*DATA PROVIDED:*
▽

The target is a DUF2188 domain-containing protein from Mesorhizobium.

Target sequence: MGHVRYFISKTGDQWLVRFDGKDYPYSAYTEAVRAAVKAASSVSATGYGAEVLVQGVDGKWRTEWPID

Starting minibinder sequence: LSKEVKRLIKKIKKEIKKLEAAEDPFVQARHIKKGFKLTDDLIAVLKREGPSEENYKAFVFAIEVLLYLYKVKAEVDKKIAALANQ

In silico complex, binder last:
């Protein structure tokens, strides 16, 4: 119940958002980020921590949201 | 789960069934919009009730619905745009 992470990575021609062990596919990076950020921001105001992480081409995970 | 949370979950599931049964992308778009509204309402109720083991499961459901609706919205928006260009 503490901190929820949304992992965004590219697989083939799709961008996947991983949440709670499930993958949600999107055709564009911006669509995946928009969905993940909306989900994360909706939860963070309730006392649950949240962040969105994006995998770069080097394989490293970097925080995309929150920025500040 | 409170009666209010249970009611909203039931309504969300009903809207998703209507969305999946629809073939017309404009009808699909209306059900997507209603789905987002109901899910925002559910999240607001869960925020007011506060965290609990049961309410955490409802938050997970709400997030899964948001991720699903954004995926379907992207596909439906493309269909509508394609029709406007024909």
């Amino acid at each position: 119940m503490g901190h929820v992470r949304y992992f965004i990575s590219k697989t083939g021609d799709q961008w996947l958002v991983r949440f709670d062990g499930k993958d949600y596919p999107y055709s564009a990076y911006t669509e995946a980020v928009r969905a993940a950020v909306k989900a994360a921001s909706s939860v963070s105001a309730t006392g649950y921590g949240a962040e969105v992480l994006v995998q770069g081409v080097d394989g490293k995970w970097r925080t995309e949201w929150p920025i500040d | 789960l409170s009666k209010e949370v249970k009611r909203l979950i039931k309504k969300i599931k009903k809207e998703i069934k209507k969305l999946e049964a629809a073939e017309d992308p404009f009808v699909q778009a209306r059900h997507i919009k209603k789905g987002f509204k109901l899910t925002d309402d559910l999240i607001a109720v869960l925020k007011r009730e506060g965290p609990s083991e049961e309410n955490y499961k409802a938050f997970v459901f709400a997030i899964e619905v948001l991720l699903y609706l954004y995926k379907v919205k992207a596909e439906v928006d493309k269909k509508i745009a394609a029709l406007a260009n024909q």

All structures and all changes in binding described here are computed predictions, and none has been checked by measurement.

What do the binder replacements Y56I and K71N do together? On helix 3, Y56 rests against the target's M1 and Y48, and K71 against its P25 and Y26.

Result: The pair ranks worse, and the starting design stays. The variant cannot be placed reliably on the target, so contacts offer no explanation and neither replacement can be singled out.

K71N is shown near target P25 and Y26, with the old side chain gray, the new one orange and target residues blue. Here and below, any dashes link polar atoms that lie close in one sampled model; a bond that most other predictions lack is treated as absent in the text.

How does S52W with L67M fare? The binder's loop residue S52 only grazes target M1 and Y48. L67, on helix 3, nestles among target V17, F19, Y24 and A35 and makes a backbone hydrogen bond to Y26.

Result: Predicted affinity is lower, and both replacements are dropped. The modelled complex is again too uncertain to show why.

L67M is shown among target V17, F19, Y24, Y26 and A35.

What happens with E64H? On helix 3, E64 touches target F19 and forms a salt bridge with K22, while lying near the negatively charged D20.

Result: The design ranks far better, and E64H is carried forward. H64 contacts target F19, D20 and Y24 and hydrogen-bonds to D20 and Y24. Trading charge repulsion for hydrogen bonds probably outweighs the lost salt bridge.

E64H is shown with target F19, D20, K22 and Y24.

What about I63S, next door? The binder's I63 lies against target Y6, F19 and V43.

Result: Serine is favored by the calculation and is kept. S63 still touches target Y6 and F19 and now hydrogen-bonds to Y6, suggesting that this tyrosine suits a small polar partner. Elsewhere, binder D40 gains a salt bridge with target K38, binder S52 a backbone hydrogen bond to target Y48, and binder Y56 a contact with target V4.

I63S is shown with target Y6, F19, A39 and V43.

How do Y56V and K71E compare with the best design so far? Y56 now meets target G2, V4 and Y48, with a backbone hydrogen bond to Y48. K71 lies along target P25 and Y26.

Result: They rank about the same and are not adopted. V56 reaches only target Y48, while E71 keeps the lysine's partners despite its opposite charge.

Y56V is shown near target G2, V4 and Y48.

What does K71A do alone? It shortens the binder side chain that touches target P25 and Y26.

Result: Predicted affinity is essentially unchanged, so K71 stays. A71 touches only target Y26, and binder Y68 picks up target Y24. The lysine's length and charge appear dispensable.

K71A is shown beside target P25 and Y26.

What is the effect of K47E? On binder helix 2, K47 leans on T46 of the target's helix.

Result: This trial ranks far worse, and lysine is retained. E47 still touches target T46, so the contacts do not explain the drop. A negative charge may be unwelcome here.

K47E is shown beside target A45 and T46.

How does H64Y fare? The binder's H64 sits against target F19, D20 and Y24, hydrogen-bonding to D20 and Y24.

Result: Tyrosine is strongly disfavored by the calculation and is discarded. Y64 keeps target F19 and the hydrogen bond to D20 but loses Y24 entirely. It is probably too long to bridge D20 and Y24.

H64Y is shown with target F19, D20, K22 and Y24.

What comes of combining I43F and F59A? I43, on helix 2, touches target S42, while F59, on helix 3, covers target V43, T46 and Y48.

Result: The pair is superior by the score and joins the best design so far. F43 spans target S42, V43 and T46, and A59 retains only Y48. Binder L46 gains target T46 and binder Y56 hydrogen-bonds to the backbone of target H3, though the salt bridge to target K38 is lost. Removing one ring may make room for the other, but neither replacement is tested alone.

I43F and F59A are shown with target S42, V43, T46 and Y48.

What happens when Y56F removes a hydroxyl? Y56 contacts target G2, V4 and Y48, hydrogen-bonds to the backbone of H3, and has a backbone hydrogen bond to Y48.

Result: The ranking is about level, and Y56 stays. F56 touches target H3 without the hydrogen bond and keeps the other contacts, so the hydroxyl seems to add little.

△

*THE TASK:* Output all lines from the beginning of the data up to the line holding "In silico complex, binder", that line included, exactly as written.

*ANSWER TO THIS EXERCISE:*
The target is a DUF2188 domain-containing protein from Mesorhizobium.

Target sequence: MGHVRYFISKTGDQWLVRFDGKDYPYSAYTEAVRAAVKAASSVSATGYGAEVLVQGVDGKWRTEWPID

Starting minibinder sequence: LSKEVKRLIKKIKKEIKKLEAAEDPFVQARHIKKGFKLTDDLIAVLKREGPSEENYKAFVFAIEVLLYLYKVKAEVDKKIAALANQ

In silico complex, binder last:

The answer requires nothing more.